__TASK TO CARRY OUT__:
Word for word, copy out every line of the records, omitting each picture.

[Records excerpted from a collection]
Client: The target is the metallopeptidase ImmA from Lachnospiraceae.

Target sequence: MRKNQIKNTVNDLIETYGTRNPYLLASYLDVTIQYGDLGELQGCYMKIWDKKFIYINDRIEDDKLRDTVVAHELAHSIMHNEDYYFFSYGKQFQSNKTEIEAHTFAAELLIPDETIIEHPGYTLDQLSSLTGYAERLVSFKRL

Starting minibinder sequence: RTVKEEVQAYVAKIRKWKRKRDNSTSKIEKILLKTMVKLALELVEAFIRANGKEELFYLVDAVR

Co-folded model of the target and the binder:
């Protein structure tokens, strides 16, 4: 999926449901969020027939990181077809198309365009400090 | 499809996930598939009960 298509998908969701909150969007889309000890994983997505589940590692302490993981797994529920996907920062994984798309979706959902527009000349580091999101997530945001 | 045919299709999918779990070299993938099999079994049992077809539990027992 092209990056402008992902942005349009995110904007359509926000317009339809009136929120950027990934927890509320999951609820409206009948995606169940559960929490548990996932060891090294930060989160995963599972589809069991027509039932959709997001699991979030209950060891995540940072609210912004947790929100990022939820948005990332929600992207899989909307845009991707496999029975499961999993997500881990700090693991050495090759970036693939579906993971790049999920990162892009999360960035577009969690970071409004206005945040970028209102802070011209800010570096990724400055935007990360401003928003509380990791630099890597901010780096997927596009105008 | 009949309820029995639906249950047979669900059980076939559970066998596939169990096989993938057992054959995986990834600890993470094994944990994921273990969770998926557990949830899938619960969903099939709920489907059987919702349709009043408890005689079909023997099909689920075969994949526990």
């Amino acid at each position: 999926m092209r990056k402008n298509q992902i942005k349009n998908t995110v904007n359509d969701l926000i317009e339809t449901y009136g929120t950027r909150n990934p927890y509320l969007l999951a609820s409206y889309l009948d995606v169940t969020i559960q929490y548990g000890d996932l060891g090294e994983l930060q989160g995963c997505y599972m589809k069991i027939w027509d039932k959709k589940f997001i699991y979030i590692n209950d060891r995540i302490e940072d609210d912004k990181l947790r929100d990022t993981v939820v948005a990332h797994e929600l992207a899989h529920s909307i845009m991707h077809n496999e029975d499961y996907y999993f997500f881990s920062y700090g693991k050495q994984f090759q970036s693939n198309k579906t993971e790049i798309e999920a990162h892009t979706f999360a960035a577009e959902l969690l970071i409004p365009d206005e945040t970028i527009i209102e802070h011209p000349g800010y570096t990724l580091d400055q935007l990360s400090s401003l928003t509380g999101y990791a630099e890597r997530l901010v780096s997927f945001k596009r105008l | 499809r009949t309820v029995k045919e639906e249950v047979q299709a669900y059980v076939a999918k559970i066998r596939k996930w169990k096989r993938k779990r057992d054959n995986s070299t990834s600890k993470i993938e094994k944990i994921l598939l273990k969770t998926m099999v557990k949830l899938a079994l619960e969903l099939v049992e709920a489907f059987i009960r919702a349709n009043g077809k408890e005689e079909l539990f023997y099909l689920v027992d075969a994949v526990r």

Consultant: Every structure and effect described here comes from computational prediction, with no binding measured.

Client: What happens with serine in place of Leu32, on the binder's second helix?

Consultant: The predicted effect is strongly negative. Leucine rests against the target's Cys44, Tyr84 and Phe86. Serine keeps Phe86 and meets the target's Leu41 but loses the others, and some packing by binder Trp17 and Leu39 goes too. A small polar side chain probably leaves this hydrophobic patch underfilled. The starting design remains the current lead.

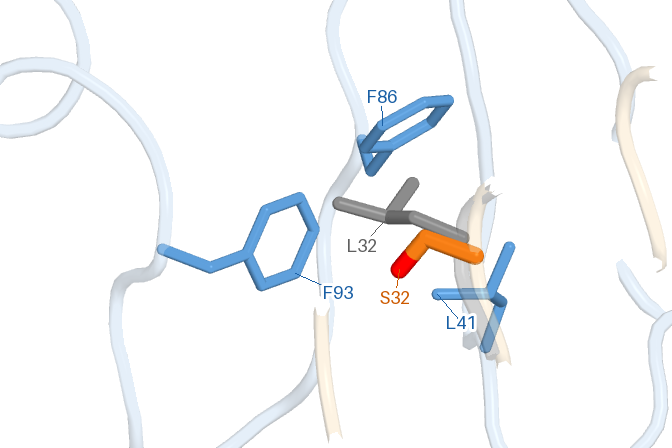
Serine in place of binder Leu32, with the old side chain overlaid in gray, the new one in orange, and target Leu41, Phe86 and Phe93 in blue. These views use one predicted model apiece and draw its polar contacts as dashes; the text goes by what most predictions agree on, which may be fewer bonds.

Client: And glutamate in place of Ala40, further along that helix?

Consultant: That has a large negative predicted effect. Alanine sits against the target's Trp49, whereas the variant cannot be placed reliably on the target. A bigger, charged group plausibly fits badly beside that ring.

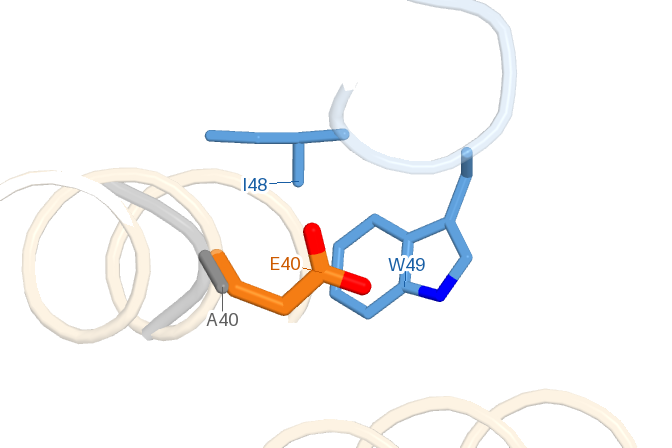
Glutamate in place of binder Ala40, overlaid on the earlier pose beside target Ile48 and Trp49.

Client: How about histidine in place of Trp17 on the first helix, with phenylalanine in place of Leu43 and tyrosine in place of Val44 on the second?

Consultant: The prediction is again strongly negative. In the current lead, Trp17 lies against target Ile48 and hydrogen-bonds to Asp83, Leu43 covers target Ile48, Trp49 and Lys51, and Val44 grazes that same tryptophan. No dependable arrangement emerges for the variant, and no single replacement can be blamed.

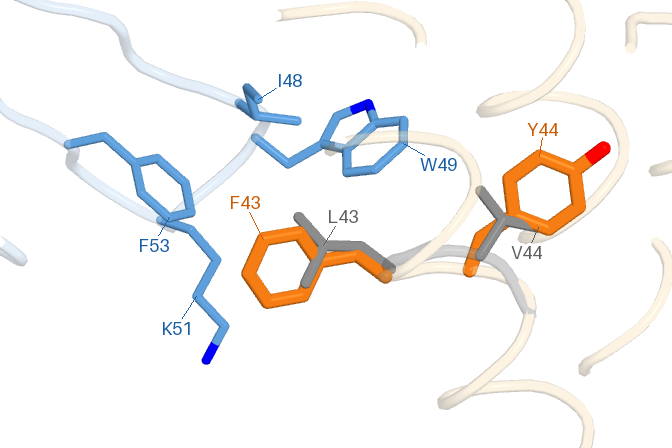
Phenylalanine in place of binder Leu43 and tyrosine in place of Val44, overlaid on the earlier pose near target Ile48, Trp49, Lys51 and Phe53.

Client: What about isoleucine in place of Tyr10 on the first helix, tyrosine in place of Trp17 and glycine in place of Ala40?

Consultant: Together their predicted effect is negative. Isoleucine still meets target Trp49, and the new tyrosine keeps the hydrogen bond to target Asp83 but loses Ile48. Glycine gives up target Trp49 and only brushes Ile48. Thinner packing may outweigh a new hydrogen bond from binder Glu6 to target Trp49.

__RESULT__:
Client: The target is the metallopeptidase ImmA from Lachnospiraceae.

Target sequence: MRKNQIKNTVNDLIETYGTRNPYLLASYLDVTIQYGDLGELQGCYMKIWDKKFIYINDRIEDDKLRDTVVAHELAHSIMHNEDYYFFSYGKQFQSNKTEIEAHTFAAELLIPDETIIEHPGYTLDQLSSLTGYAERLVSFKRL

Starting minibinder sequence: RTVKEEVQAYVAKIRKWKRKRDNSTSKIEKILLKTMVKLALELVEAFIRANGKEELFYLVDAVR

Co-folded model of the target and the binder:
């Protein structure tokens, strides 16, 4: 999926449901969020027939990181077809198309365009400090 | 499809996930598939009960 298509998908969701909150969007889309000890994983997505589940590692302490993981797994529920996907920062994984798309979706959902527009000349580091999101997530945001 | 045919299709999918779990070299993938099999079994049992077809539990027992 092209990056402008992902942005349009995110904007359509926000317009339809009136929120950027990934927890509320999951609820409206009948995606169940559960929490548990996932060891090294930060989160995963599972589809069991027509039932959709997001699991979030209950060891995540940072609210912004947790929100990022939820948005990332929600992207899989909307845009991707496999029975499961999993997500881990700090693991050495090759970036693939579906993971790049999920990162892009999360960035577009969690970071409004206005945040970028209102802070011209800010570096990724400055935007990360401003928003509380990791630099890597901010780096997927596009105008 | 009949309820029995639906249950047979669900059980076939559970066998596939169990096989993938057992054959995986990834600890993470094994944990994921273990969770998926557990949830899938619960969903099939709920489907059987919702349709009043408890005689079909023997099909689920075969994949526990």
């Amino acid at each position: 999926m092209r990056k402008n298509q992902i942005k349009n998908t995110v904007n359509d969701l926000i317009e339809t449901y009136g929120t950027r909150n990934p927890y509320l969007l999951a609820s409206y889309l009948d995606v169940t969020i559960q929490y548990g000890d996932l060891g090294e994983l930060q989160g995963c997505y599972m589809k069991i027939w027509d039932k959709k589940f997001i699991y979030i590692n209950d060891r995540i302490e940072d609210d912004k990181l947790r929100d990022t993981v939820v948005a990332h797994e929600l992207a899989h529920s909307i845009m991707h077809n496999e029975d499961y996907y999993f997500f881990s920062y700090g693991k050495q994984f090759q970036s693939n198309k579906t993971e790049i798309e999920a990162h892009t979706f999360a960035a577009e959902l969690l970071i409004p365009d206005e945040t970028i527009i209102e802070h011209p000349g800010y570096t990724l580091d400055q935007l990360s400090s401003l928003t509380g999101y990791a630099e890597r997530l901010v780096s997927f945001k596009r105008l | 499809r009949t309820v029995k045919e639906e249950v047979q299709a669900y059980v076939a999918k559970i066998r596939k996930w169990k096989r993938k779990r057992d054959n995986s070299t990834s600890k993470i993938e094994k944990i994921l598939l273990k969770t998926m099999v557990k949830l899938a079994l619960e969903l099939v049992e709920a489907f059987i009960r919702a349709n009043g077809k408890e005689e079909l539990f023997y099909l689920v027992d075969a994949v526990r």

Consultant: Every structure and effect described here comes from computational prediction, with no binding measured.

Client: What happens with serine in place of Leu32, on the binder's second helix?

Consultant: The predicted effect is strongly negative. Leucine rests against the target's Cys44, Tyr84 and Phe86. Serine keeps Phe86 and meets the target's Leu41 but loses the others, and some packing by binder Trp17 and Leu39 goes too. A small polar side chain probably leaves this hydrophobic patch underfilled. The starting design remains the current lead.

Serine in place of binder Leu32, with the old side chain overlaid in gray, the new one in orange, and target Leu41, Phe86 and Phe93 in blue. These views use one predicted model apiece and draw its polar contacts as dashes; the text goes by what most predictions agree on, which may be fewer bonds.

Client: And glutamate in place of Ala40, further along that helix?

Consultant: That has a large negative predicted effect. Alanine sits against the target's Trp49, whereas the variant cannot be placed reliably on the target. A bigger, charged group plausibly fits badly beside that ring.

Glutamate in place of binder Ala40, overlaid on the earlier pose beside target Ile48 and Trp49.

Client: How about histidine in place of Trp17 on the first helix, with phenylalanine in place of Leu43 and tyrosine in place of Val44 on the second?

Consultant: The prediction is again strongly negative. In the current lead, Trp17 lies against target Ile48 and hydrogen-bonds to Asp83, Leu43 covers target Ile48, Trp49 and Lys51, and Val44 grazes that same tryptophan. No dependable arrangement emerges for the variant, and no single replacement can be blamed.

Phenylalanine in place of binder Leu43 and tyrosine in place of Val44, overlaid on the earlier pose near target Ile48, Trp49, Lys51 and Phe53.

Client: What about isoleucine in place of Tyr10 on the first helix, tyrosine in place of Trp17 and glycine in place of Ala40?

Consultant: Together their predicted effect is negative. Isoleucine still meets target Trp49, and the new tyrosine keeps the hydrogen bond to target Asp83 but loses Ile48. Glycine gives up target Trp49 and only brushes Ile48. Thinner packing may outweigh a new hydrogen bond from binder Glu6 to target Trp49.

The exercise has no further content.